BEGIN Input for this task

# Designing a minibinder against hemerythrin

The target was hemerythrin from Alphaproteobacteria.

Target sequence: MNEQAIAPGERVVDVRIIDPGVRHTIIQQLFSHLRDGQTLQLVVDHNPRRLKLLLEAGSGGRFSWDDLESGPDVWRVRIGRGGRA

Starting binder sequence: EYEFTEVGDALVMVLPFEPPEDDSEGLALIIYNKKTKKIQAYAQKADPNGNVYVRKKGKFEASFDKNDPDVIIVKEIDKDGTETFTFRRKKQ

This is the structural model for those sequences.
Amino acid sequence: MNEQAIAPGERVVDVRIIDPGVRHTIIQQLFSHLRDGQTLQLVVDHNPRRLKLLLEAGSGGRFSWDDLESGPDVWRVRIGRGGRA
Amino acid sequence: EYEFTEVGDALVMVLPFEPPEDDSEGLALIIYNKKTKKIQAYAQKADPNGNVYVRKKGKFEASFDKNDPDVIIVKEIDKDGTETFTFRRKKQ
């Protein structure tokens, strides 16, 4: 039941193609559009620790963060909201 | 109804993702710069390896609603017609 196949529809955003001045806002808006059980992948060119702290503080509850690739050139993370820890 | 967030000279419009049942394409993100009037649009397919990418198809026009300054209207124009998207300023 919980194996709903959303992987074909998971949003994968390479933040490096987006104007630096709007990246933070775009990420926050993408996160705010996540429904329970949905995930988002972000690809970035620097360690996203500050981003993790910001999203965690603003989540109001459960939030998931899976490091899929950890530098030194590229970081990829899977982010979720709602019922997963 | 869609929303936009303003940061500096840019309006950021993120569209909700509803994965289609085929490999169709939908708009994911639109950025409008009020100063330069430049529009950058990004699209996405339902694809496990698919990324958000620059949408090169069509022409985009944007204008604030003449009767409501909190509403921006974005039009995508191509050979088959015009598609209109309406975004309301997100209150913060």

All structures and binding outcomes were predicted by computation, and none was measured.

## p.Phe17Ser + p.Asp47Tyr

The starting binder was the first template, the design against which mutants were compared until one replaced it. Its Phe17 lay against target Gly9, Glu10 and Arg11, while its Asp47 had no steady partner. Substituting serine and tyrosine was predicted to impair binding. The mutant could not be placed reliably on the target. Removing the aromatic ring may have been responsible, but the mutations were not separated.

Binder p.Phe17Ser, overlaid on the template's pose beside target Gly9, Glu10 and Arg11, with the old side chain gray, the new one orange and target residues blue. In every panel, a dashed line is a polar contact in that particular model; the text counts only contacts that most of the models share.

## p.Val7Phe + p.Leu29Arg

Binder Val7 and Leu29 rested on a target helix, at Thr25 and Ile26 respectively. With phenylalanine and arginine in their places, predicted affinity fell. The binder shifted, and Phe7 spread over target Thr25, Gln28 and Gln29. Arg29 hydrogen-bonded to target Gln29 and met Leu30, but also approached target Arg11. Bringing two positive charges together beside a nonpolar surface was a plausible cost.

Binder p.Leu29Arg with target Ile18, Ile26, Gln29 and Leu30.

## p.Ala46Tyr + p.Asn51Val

END Input for this task

# Exercise prompt:
What is needed is each line of the entries that contains the word "hemerythrin".

# Answer below:
# Designing a minibinder against hemerythrin
The target was hemerythrin from Alphaproteobacteria.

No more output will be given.